At times you begin to tire of this awkward Englishman, who feebly attempts to engage in debate but seems to know nothing of the history of the conflict he has walked into. Theroux looks absolutely absurd, chumming up to Israeli soldiers who have just been pursuing young children and when he returns to Silwan saying he is “hoping to get close to the action” it’s hard not to conclude that he is merely an occupational tourist. Though it’s clear he intends well – challenging a settler in Hebron for instance – Theroux displays a worrying lack of understanding of the Palestinian cause. He thinks he is criticising the Israeli army in An Nabi Saleh when he speaks of “the futility of trying to bring the town to order”, but it doesn’t seem to occur to him to ask why the soldiers are there in the first place – or whether the ‘disorder’ could merely be a product of their presence.

Because of his political naivety, he almost misses the point entirely. He notes that a settler’s car has a police escort; he sees a settler rally “organised by a fringe of the religious right and yet fully protected by the army”; Luria tells him that the government pay for “security” for the settlers in East Jerusalem and that housing there is state-subsidised; all these observations point to the crux of the problem. Yet the fact that the Israeli government enables, supports and allows the activities of the settlers he interviews cannot be explored in the narrow scope of Theroux’s programme. His voyeuristic fascination with strange people leads to a fatal lack of depth.

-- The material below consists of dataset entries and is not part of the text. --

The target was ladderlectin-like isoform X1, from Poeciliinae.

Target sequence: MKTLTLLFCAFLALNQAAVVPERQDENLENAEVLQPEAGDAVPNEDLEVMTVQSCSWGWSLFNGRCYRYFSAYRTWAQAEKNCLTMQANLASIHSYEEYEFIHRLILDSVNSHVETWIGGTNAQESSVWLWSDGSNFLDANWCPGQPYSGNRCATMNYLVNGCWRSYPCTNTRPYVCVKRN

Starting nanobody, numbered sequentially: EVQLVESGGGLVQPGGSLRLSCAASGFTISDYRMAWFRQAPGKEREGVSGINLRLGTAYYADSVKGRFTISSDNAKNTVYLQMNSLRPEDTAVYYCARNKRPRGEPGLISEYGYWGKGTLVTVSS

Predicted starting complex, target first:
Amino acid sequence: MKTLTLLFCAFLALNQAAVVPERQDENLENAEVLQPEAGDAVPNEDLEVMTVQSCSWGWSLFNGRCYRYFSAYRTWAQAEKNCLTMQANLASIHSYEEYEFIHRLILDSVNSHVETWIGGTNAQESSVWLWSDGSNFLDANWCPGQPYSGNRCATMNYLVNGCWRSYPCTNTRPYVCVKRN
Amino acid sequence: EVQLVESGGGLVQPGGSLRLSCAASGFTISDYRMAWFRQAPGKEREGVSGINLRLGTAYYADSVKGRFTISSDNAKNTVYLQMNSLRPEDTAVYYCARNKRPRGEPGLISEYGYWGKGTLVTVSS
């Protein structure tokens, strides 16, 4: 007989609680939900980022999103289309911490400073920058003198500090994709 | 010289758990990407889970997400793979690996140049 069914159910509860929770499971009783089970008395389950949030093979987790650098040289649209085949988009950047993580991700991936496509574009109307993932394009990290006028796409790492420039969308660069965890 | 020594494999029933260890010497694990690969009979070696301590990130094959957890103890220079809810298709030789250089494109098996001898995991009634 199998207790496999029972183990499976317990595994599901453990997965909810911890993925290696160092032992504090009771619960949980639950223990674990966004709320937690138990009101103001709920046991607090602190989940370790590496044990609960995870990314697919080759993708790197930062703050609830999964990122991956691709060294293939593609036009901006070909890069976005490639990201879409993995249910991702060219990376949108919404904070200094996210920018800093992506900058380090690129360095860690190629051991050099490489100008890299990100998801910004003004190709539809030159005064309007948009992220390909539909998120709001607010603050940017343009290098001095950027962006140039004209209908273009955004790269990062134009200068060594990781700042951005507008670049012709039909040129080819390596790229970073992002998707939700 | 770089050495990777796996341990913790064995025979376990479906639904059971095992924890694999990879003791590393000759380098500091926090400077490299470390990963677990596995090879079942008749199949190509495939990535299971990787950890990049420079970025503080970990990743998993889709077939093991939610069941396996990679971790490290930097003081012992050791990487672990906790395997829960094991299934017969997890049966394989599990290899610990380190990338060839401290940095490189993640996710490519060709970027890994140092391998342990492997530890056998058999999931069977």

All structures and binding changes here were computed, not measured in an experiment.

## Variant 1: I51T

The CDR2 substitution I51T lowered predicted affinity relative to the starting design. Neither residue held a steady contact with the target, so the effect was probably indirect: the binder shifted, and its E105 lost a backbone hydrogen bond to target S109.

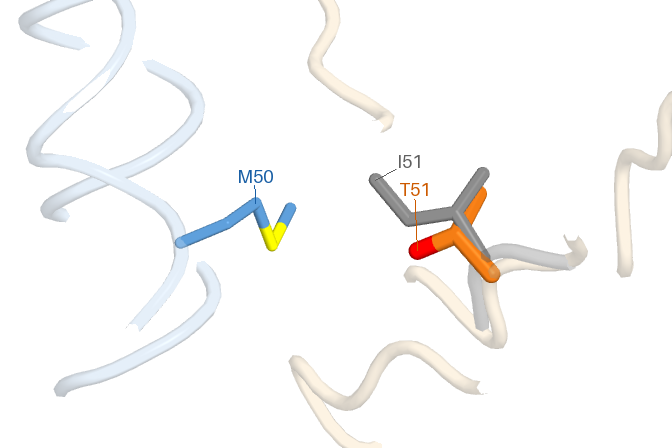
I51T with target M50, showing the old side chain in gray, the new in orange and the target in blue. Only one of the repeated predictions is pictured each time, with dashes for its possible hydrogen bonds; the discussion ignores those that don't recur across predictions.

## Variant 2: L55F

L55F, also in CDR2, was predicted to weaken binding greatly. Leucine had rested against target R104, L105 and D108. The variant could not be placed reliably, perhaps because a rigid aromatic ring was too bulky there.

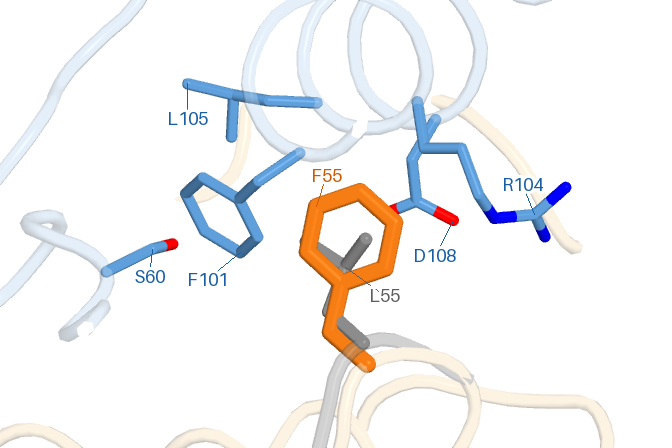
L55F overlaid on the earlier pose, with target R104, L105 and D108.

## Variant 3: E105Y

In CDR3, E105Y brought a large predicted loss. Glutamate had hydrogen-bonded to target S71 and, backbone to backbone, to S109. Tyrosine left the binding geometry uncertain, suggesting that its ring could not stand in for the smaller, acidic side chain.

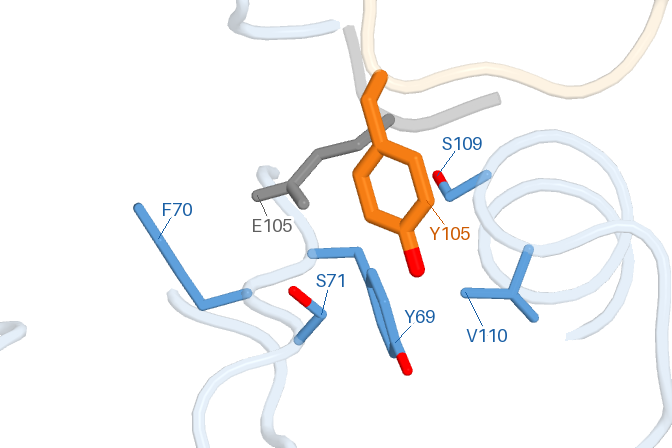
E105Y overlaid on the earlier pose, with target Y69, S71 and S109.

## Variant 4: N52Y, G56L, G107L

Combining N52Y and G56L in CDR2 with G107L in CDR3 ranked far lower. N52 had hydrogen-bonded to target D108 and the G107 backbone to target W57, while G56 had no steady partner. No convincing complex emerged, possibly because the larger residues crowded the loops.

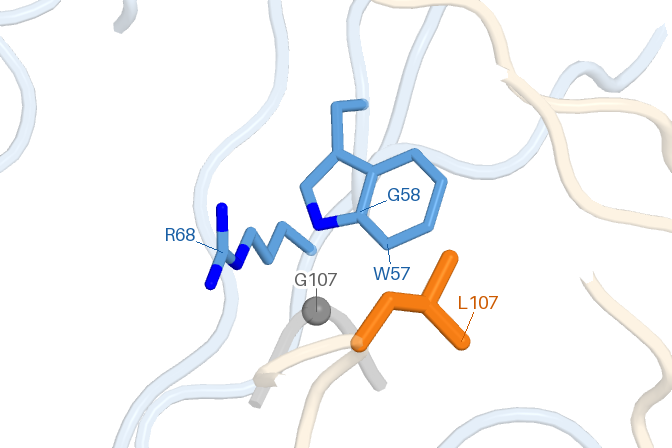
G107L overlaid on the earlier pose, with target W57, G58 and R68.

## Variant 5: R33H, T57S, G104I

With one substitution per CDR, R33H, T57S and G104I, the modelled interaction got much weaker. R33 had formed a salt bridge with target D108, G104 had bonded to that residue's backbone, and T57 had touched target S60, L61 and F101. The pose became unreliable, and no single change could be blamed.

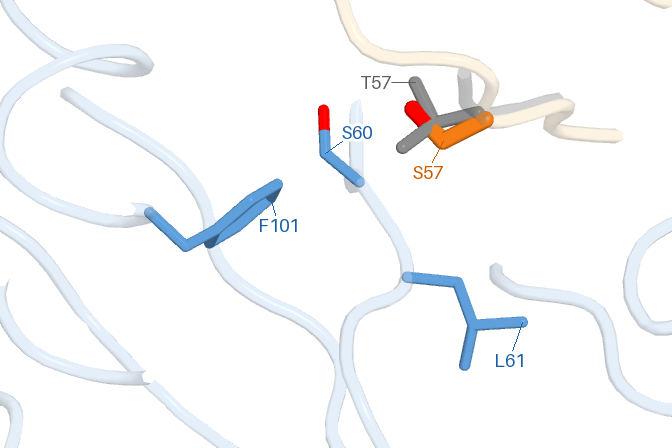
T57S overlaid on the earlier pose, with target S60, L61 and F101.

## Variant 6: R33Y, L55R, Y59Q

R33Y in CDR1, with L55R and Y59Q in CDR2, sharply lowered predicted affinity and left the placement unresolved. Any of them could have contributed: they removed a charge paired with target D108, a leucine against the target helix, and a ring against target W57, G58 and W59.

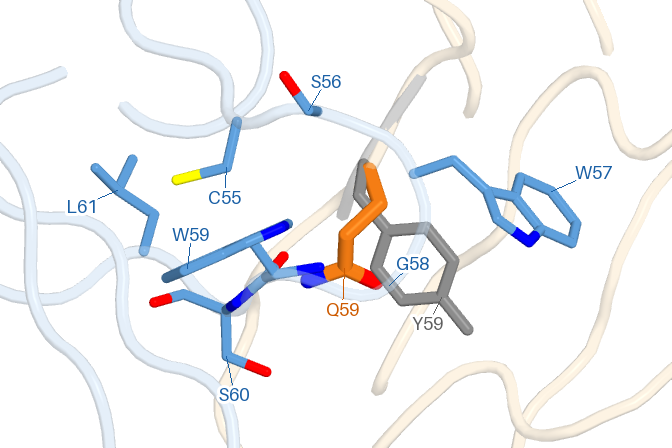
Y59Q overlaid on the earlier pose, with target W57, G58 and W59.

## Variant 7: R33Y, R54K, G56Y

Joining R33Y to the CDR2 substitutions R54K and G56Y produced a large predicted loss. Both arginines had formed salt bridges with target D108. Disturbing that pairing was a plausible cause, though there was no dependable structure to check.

Unlike the Westboro Baptist Church, who can safely be portrayed as a tiny group of oddballs, Israeli setters cannot be reduced to an isolated group of religious fanatics because of the incredible levels of support they receive from government and from rich American Zionist groups.

An Independent review called the programme “a strong argument for atheism”, while the Guardian praises Theroux for “wisely” avoiding the political situation. However, examining Israeli settlers outside of the political context of the Israeli state is like trying to understand Israel’s power and Palestinians’ oppression without referring to the complicity of North America. To Theroux’s credit, his talent for appearing disingenuous does expose the settlers’ racism and their uniquely tormented psyche, accurately described as “somewhere between embittered and entitled”. Luria, for instance, believes in an “intrinsic” inability for Jews and non-Jews to live together. (If only the programme editors could have juxtaposed this with the words of Basem Tamimi’s from An Nabi Saleh, who tells Theroux that his message for an Israeli soldier called Danny, who regularly terrorises his village is: “…if you remove the occupation from your head, and your mind and your mentality, then you will be a human, and we will be friends.”)

Most disturbingly, he elicits from an agitated Luria, an extremely revealing statement: “We either pack our bags and go back to the ovens of Auschwitz, and I’ll go back to the shores of Australia, or this is our land and it means fighting for it…tactics have changed but it’s still a war of survival for the Jewish people…”. Not an uncommon sentiment to hear expressed by an Israeli settler, this perspective illustrated how psychologically damaged many settlers are. But the “ultra” Zionists that Theroux concentrates on are arguably less of a problem than the (slightly) milder, (slightly) saner Zionists in the Israeli government. Theroux laudably ends on this important point, asking Luria if he is a religious extremist, to which the indignant response is: “Not in the slightest…if I am an extremist then millions of citizens and residents of Jerusalem…and the whole of the state of Israel are also, therefore, extremists.”